Tuesday, April 11, 2006
Archives of Internal Medicine has published an interesting article comparing terminal (palliative) sedation and euthanasia in the Netherlands. It is based on interviews of ~400 Dutch physicians who answered questions about their patients who had received terminal sedation or euthanasia, including the reason the docs thought the patient requested it or why it was otherwise used (as many of the terminal sedation patients couldn't request it). There were a few minor reported differences in symptoms etc. between the groups, but prominent differences were found between groups regarding the reasons for terminal sedation or euthanasia.
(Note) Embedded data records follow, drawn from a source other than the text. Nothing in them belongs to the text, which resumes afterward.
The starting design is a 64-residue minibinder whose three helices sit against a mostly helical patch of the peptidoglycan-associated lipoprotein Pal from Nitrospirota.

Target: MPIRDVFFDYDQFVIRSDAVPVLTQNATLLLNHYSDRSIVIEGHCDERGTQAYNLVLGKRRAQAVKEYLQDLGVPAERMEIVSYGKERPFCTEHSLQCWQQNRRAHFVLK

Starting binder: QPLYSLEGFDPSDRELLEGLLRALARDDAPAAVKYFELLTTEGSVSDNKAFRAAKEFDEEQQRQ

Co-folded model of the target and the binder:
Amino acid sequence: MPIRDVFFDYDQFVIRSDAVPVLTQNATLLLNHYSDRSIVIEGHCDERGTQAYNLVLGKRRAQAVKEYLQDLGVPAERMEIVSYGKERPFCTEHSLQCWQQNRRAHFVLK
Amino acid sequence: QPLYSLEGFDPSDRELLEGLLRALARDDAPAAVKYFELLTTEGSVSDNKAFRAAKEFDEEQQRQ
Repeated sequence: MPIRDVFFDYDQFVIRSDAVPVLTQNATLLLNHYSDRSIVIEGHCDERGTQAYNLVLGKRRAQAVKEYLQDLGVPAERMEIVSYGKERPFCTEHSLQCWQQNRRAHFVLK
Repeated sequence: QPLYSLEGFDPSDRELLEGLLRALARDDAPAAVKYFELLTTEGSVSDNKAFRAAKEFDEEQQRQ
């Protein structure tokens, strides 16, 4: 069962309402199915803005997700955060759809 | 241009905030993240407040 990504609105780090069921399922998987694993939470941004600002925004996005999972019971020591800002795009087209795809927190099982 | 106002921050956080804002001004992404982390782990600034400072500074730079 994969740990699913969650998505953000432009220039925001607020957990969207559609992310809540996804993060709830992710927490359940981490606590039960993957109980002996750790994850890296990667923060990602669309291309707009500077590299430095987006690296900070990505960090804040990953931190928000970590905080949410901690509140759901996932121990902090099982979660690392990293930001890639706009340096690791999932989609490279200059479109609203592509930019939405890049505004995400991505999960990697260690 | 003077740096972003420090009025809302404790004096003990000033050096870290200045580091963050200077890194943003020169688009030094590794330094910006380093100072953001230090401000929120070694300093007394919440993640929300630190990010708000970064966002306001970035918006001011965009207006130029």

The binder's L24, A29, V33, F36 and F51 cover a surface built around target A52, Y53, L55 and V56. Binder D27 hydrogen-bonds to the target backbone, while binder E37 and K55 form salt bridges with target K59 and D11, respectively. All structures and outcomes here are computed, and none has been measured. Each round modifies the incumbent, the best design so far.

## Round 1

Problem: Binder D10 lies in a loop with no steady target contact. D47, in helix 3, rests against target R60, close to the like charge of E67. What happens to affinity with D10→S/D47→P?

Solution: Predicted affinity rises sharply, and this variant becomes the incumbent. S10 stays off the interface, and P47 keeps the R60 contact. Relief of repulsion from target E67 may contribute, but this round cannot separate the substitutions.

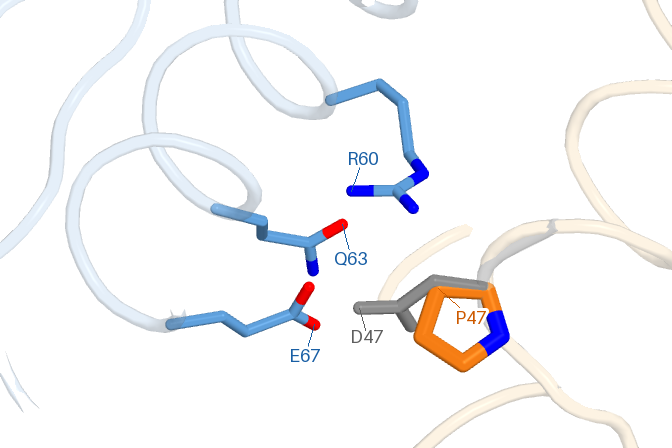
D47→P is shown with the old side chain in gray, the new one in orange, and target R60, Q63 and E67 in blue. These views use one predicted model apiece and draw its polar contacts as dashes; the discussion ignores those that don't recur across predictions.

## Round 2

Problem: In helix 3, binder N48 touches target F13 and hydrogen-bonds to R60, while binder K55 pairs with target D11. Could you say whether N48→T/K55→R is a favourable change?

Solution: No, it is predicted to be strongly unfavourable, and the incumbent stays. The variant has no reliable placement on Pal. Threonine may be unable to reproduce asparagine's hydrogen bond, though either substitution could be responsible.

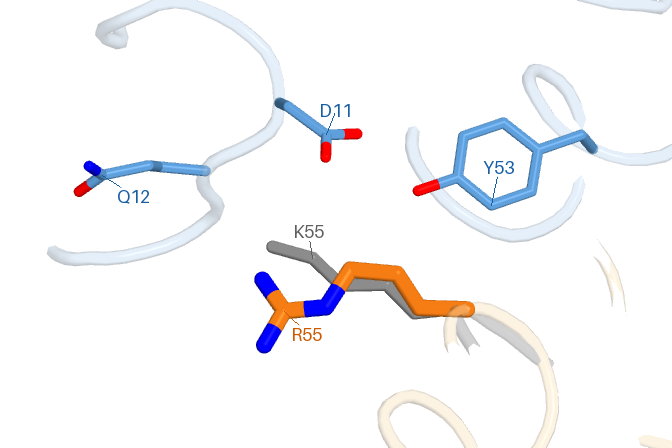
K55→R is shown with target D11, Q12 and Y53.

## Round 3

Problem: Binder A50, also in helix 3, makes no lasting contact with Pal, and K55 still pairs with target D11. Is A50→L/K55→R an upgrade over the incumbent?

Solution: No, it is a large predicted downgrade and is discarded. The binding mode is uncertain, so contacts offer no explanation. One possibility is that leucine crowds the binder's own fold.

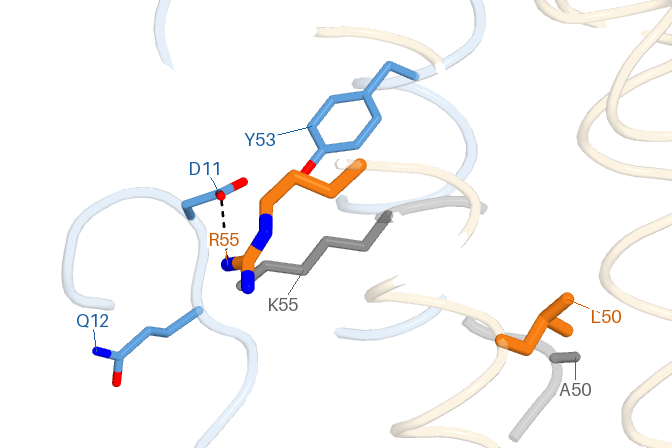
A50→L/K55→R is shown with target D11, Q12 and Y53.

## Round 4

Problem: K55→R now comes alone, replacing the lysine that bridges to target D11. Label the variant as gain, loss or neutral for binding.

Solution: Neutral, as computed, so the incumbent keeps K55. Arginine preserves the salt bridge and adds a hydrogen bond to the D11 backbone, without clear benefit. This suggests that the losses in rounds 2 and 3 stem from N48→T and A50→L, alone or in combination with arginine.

Loss of dignity and dependency were much more associated with requests for euthanasia than terminal sedation: 63 vs 18%, 33 vs 6%. There are some other interesting findings--17% of the decisions for terminal sedation were made deliberately to hasten death (one wonders if this represents euthanasia-like acts for patients unable to request it or whether this was for people for whom hastened death was a welcomed 'side effect' of the terminal sedation). Additionally, the docs reported how much they thought death was actually hastened (deliberately or not) by terminal sedation--73% thought it was by less than a week. 70% of euthanasia patients had their deaths hastened by over a week, and 22% by over a month. Over 90% of the patients receiving terminal sedation died within 7 days.
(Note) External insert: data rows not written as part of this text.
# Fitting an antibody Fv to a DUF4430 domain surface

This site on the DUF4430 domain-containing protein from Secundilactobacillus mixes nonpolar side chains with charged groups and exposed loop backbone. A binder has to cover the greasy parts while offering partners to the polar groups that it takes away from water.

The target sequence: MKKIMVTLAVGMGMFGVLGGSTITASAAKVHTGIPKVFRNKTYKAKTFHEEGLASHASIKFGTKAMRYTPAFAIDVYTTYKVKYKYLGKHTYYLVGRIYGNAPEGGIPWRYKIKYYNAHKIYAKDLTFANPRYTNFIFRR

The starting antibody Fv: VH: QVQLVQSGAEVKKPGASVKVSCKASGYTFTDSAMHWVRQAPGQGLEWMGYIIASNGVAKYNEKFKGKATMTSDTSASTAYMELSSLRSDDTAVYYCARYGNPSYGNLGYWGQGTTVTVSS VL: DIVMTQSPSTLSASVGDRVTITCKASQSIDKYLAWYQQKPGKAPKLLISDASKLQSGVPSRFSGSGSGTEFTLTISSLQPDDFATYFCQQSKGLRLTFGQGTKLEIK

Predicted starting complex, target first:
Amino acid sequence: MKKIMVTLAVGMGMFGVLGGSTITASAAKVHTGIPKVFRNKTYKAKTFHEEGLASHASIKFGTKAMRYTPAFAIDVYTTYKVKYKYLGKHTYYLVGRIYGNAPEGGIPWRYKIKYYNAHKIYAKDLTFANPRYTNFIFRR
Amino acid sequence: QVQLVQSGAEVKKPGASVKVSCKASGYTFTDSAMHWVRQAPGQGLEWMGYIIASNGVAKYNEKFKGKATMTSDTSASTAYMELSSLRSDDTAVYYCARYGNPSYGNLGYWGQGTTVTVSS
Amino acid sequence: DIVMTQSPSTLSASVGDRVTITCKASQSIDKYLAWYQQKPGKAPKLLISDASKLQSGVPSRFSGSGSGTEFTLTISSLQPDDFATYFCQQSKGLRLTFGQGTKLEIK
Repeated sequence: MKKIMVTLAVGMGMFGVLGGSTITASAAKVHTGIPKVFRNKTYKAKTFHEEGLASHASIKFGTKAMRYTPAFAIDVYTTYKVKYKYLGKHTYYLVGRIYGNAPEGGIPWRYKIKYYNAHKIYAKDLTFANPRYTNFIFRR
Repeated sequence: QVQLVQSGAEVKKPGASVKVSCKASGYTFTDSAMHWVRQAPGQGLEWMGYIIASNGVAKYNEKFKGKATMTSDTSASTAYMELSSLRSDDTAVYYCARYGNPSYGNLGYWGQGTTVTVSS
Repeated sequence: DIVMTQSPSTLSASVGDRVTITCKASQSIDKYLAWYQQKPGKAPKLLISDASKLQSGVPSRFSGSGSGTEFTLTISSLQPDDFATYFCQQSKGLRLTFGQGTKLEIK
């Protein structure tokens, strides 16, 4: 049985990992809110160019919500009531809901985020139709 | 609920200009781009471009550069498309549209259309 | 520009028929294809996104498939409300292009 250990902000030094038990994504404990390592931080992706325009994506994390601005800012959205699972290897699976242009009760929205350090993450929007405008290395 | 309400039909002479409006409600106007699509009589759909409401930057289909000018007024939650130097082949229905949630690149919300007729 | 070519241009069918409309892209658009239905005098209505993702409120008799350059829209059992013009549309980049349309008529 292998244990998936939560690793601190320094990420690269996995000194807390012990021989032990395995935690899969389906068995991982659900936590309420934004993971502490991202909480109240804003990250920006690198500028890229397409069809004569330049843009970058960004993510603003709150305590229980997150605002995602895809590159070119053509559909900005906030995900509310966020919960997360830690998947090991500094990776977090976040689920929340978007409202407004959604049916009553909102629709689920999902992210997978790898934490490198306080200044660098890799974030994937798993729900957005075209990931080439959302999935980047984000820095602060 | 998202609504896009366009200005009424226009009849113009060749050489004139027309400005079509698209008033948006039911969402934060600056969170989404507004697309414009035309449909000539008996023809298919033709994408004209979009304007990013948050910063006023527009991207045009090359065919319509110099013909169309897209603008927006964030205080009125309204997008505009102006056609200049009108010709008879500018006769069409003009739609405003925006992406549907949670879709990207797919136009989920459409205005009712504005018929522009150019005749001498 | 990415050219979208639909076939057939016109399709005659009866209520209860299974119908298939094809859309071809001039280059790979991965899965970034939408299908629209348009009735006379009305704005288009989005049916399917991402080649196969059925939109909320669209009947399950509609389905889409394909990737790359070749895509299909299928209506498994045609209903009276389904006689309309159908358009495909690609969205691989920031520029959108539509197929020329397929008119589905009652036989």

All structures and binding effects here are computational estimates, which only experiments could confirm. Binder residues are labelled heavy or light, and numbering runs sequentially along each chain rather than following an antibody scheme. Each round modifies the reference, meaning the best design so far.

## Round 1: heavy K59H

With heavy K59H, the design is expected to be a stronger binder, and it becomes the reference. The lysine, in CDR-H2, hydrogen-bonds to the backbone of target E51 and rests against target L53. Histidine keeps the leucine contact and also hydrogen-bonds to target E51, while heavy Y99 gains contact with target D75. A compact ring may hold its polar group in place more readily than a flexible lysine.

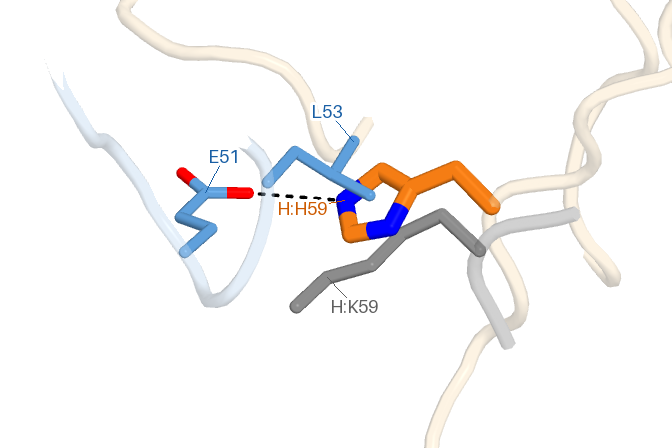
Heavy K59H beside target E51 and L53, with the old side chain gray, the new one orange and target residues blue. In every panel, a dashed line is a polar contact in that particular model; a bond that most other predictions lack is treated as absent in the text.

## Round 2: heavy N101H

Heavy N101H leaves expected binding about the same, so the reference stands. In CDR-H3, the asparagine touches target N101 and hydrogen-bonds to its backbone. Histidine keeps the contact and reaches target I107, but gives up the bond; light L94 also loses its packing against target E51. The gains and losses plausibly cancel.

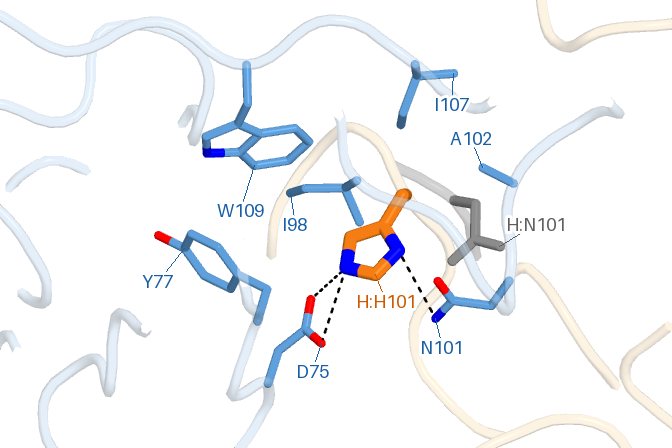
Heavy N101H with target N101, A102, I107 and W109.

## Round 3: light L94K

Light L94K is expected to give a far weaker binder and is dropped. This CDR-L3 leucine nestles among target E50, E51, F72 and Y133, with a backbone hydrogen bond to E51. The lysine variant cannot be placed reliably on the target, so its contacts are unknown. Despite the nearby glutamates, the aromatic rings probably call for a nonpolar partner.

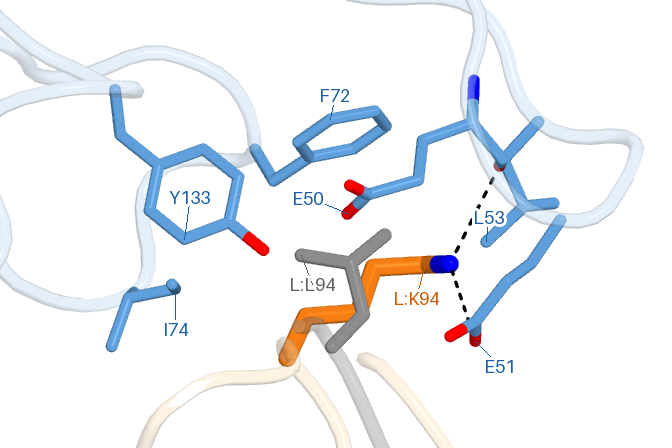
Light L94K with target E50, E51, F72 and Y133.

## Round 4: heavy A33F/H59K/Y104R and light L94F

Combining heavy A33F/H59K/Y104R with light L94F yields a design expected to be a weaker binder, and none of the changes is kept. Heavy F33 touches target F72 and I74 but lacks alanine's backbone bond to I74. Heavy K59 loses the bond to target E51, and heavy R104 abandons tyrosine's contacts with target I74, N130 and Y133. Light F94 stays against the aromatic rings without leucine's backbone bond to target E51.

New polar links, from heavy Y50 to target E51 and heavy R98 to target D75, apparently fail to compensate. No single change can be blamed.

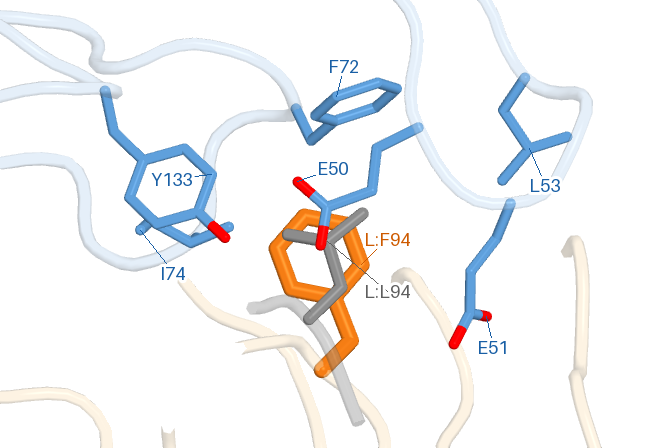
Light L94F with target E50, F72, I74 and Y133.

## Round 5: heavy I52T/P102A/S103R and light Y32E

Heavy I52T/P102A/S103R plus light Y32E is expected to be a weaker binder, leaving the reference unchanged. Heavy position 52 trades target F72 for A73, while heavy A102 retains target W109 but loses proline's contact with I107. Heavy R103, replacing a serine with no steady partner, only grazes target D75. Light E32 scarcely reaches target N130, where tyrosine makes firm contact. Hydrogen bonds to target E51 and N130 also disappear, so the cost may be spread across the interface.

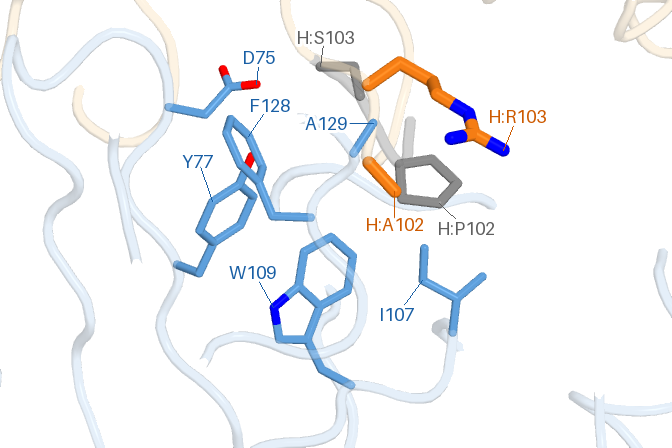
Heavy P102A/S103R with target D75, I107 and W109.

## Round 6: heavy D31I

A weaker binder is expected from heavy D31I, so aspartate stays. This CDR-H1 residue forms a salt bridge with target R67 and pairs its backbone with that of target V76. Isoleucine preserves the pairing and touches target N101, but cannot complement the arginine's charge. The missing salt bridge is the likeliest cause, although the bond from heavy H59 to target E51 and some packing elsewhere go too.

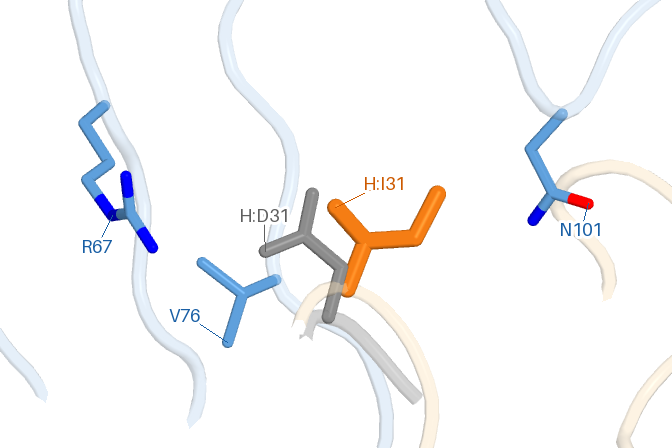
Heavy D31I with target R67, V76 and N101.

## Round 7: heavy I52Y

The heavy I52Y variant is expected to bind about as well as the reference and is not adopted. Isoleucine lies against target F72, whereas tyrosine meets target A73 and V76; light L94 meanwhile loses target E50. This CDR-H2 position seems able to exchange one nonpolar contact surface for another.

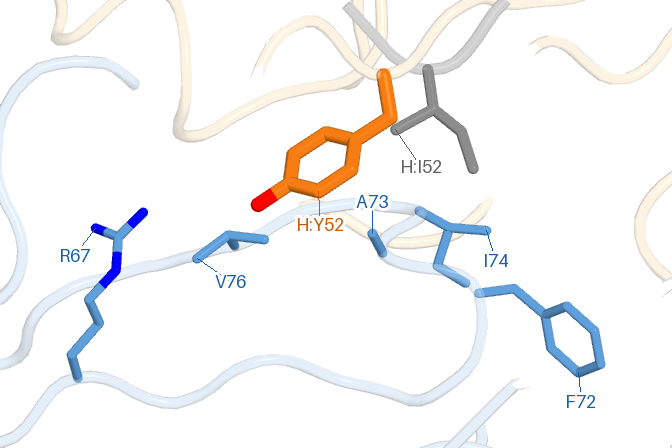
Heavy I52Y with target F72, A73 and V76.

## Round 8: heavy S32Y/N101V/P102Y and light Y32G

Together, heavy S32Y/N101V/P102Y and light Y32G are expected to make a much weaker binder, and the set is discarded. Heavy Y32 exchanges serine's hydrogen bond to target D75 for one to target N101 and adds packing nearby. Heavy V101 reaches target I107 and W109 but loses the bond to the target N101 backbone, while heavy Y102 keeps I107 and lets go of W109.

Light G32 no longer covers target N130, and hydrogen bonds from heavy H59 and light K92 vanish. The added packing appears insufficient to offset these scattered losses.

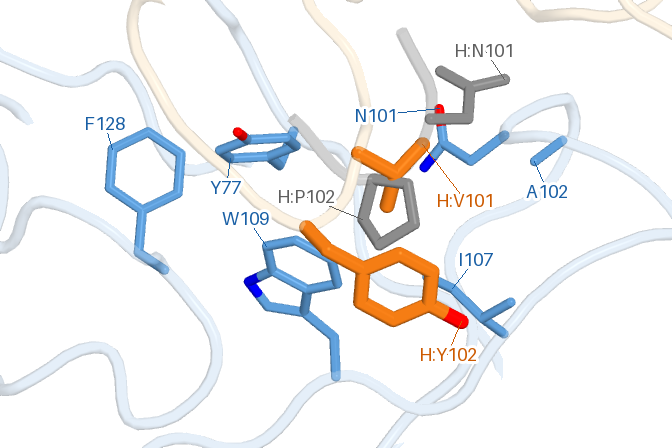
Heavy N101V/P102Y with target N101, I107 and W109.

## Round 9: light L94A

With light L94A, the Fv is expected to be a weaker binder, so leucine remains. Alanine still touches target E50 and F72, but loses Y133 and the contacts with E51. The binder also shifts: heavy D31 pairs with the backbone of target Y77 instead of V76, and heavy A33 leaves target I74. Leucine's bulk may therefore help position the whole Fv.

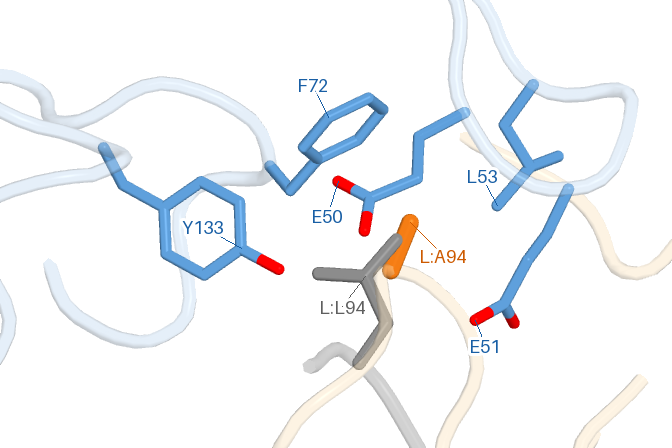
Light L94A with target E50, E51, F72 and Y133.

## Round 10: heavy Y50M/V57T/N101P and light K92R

Of course all of this is based on physicians' recollections of their patients, and subject strongly to the vagaries of memory and bias. Additionally, it's always been my opinion that the Netherland's experience with hastened death (I am not trying to set off an argument about whether or not terminal sedation is hastened death) is unique and not necessarily directly applicable to North America. Nevertheless, the prominent differences here regarding dignity/dependency are suggestive, and further add to the growing framework (can we call it now "well-established"?) that requests for hastened death are not to relieve unrelenting 'suffering' per se, but to preempt a dying process which is felt to be irretrievably insulting to one's dignity. It also gives a sense that for the most part terminal sedation is not 'slow' or 'light' euthanasia. In one of the only places on earth where they can be compared side to side terminal sedation is used for different reasons, with different goals, and in different patients than euthanasia.
2) BMJ has published a couple of letters about the tolerability of low molecular weight heparin in 'palliative patients' about which we had a lively discussion in February. I wanted to highlight one in particular which, while not exactly validating my ravings on this article, makes some more reasoned criticisms, based in the evidence, about the advisability of this practice.